§ What you need to do: Look through the records that follow. Copy every line containing the word "alone".
::: Extracted entries :::
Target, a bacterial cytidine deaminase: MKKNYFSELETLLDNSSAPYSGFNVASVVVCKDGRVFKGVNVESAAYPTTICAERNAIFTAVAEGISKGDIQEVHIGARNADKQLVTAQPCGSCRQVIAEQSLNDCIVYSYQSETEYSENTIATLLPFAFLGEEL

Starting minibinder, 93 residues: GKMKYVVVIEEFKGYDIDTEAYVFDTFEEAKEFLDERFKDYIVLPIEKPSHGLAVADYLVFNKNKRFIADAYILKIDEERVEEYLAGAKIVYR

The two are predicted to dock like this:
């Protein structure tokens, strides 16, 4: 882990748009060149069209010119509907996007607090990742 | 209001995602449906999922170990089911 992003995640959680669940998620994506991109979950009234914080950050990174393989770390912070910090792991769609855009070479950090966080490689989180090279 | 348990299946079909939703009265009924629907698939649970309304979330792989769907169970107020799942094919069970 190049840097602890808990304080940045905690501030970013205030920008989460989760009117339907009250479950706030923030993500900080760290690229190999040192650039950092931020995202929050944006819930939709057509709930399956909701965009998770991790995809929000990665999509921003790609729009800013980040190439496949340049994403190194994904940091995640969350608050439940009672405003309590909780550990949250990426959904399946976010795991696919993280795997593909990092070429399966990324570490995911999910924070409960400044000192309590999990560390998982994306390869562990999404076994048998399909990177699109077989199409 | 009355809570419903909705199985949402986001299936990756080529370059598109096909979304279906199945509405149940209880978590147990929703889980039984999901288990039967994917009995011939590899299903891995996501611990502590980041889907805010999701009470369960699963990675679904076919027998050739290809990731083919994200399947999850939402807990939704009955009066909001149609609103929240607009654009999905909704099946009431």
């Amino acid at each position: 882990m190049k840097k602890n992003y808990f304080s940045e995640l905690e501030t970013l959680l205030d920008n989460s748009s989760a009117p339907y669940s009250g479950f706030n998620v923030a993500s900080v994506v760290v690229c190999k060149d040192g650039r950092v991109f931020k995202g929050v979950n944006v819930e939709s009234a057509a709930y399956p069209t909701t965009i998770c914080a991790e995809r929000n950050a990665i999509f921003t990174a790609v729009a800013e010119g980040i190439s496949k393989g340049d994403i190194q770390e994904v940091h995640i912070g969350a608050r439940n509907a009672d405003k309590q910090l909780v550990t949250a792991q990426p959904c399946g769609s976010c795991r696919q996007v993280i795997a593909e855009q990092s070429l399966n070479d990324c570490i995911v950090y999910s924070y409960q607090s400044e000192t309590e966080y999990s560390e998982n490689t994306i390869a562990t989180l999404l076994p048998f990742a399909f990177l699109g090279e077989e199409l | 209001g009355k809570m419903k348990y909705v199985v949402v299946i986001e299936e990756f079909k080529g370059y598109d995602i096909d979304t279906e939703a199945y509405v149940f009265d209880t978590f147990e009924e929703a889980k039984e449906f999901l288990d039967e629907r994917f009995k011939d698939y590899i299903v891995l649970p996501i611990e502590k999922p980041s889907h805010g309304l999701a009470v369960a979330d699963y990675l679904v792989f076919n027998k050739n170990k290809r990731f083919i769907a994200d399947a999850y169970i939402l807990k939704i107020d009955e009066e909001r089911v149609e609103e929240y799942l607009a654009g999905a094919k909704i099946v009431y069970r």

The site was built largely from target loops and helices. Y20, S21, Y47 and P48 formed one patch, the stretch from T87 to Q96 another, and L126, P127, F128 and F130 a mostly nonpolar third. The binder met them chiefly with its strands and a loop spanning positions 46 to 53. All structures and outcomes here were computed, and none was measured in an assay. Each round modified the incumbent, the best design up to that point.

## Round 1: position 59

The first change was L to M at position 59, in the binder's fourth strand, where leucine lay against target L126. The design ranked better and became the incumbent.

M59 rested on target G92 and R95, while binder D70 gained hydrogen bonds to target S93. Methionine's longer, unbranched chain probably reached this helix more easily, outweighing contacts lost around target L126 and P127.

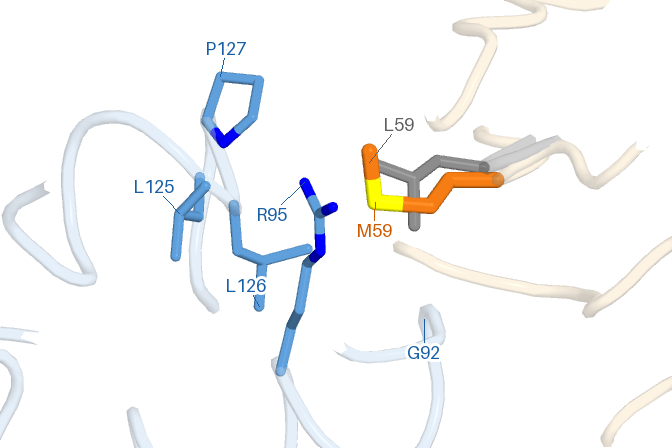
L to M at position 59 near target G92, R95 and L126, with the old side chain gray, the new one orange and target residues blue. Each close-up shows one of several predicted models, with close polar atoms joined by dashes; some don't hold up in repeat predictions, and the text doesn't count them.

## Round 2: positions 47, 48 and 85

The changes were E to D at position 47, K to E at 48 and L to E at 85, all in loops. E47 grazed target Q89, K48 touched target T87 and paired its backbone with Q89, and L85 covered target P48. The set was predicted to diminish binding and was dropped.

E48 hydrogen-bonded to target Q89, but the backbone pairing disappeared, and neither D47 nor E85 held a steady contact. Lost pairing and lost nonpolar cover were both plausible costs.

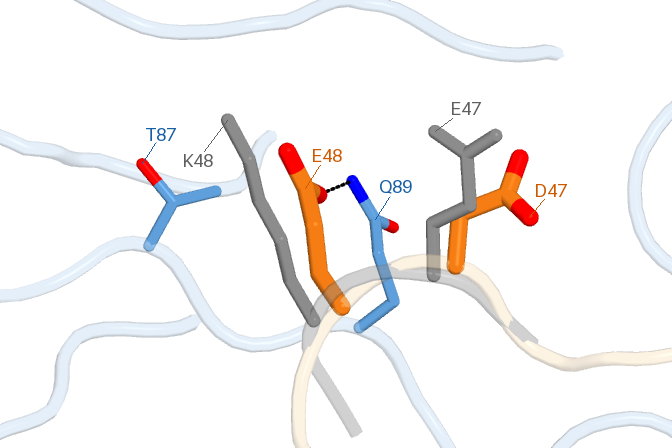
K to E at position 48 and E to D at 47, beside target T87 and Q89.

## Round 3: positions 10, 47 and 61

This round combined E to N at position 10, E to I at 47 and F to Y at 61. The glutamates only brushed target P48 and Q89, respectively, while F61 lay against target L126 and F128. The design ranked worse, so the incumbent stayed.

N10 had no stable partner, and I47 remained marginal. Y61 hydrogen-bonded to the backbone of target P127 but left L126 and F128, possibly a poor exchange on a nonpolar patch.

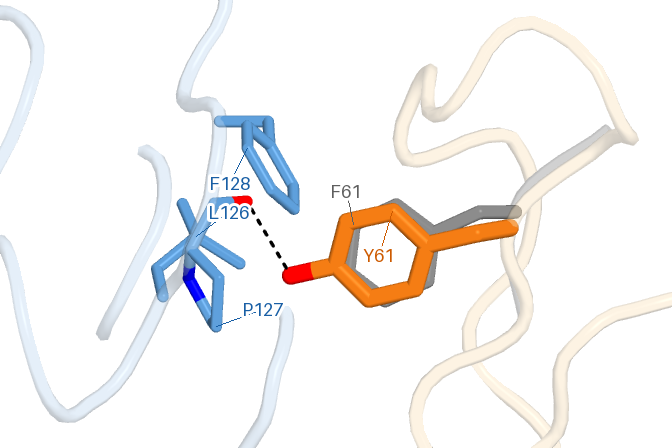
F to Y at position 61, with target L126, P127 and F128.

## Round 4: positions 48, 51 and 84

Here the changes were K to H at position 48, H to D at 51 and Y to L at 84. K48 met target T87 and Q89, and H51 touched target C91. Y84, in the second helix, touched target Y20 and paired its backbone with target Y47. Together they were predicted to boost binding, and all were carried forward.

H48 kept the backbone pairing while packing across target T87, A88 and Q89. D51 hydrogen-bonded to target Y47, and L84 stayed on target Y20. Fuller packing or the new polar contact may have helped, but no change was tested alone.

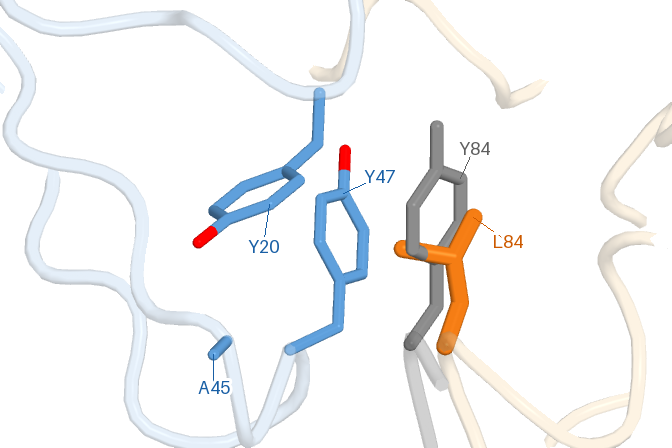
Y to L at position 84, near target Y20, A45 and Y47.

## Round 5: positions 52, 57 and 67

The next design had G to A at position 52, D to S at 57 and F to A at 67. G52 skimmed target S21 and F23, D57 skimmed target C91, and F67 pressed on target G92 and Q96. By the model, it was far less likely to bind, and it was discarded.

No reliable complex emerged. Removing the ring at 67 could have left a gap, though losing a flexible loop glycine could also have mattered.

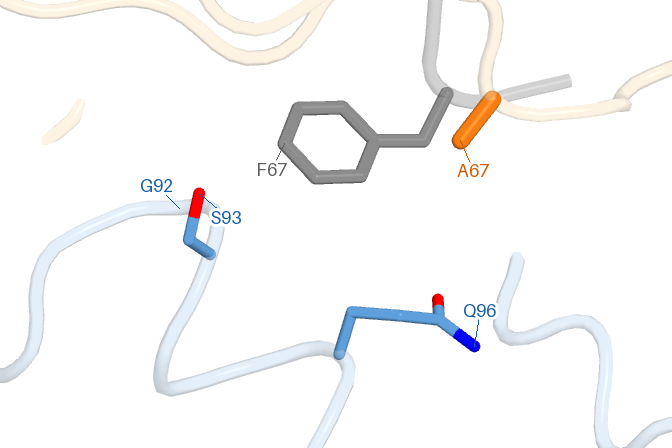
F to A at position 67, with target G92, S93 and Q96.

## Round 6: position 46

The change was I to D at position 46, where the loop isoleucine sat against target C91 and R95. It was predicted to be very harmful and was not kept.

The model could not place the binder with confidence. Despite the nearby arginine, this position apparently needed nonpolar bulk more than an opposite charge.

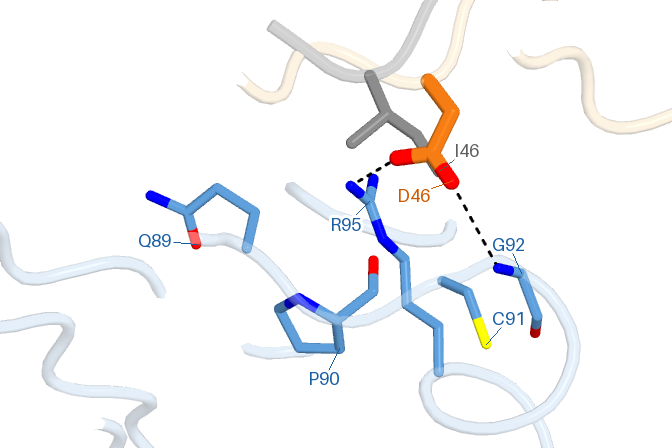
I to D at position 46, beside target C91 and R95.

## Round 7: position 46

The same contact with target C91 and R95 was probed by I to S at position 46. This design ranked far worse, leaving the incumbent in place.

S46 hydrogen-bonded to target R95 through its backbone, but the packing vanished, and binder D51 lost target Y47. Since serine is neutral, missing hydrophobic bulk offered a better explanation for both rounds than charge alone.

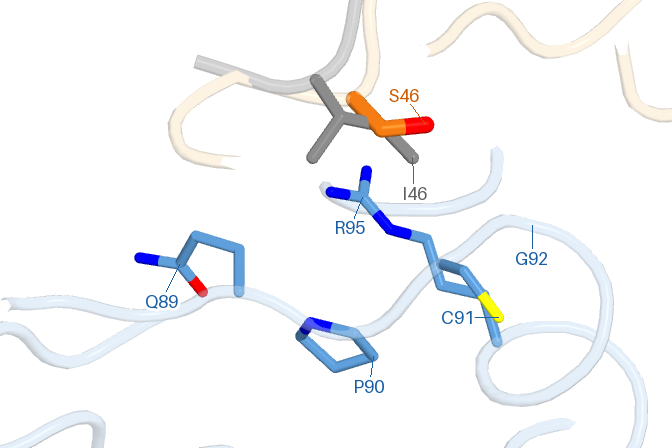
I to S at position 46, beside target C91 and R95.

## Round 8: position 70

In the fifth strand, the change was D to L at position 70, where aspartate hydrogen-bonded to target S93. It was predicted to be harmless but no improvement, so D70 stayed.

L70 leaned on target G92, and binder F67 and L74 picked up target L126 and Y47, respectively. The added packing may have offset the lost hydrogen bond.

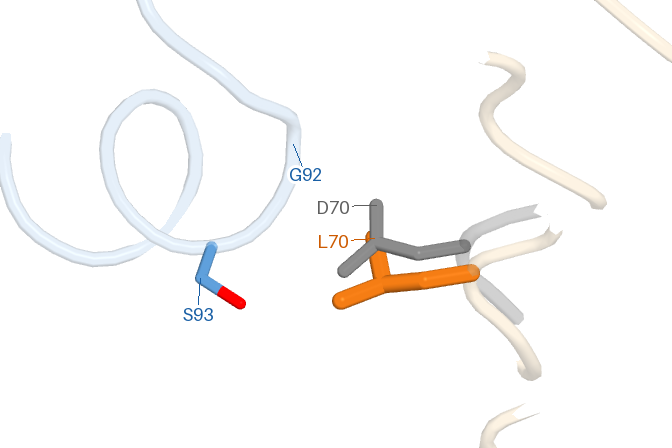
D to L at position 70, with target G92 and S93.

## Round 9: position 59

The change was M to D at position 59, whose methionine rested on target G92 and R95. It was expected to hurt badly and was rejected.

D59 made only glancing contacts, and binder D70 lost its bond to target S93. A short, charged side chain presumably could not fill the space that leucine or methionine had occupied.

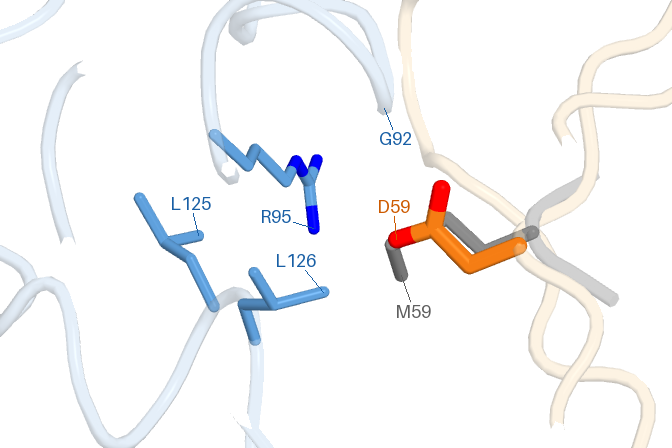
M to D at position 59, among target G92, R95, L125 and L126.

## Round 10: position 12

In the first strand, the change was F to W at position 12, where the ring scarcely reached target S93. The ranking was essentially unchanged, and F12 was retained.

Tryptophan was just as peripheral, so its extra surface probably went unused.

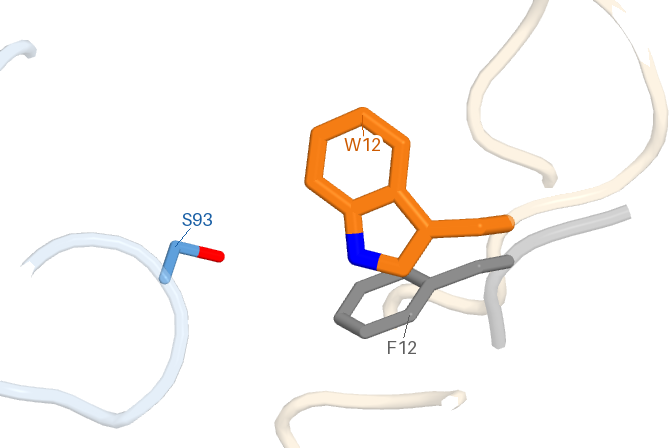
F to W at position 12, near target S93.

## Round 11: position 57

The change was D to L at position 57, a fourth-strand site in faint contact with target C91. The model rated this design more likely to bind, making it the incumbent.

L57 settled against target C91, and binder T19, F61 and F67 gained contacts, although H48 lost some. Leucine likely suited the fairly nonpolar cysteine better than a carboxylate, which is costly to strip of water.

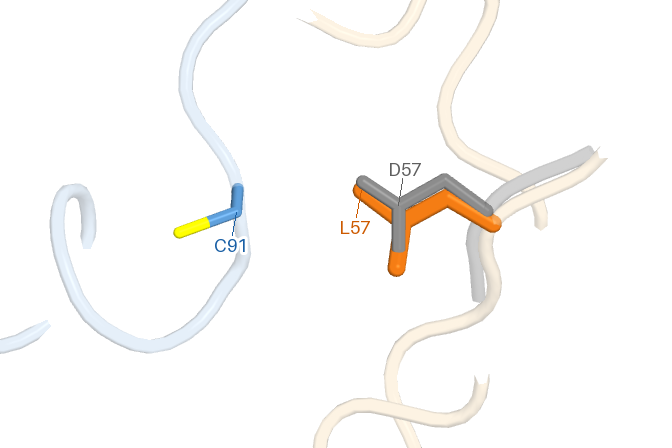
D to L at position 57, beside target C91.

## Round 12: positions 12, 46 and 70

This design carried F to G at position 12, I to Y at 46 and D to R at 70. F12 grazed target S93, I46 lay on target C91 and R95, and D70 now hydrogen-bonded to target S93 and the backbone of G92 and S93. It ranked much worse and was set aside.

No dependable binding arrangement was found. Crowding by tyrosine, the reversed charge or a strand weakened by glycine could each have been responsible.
:::
§ Answer area:
H48 kept the backbone pairing while packing across target T87, A88 and Q89. D51 hydrogen-bonded to target Y47, and L84 stayed on target Y20. Fuller packing or the new polar contact may have helped, but no change was tested alone.
S46 hydrogen-bonded to target R95 through its backbone, but the packing vanished, and binder D51 lost target Y47. Since serine is neutral, missing hydrophobic bulk offered a better explanation for both rounds than charge alone.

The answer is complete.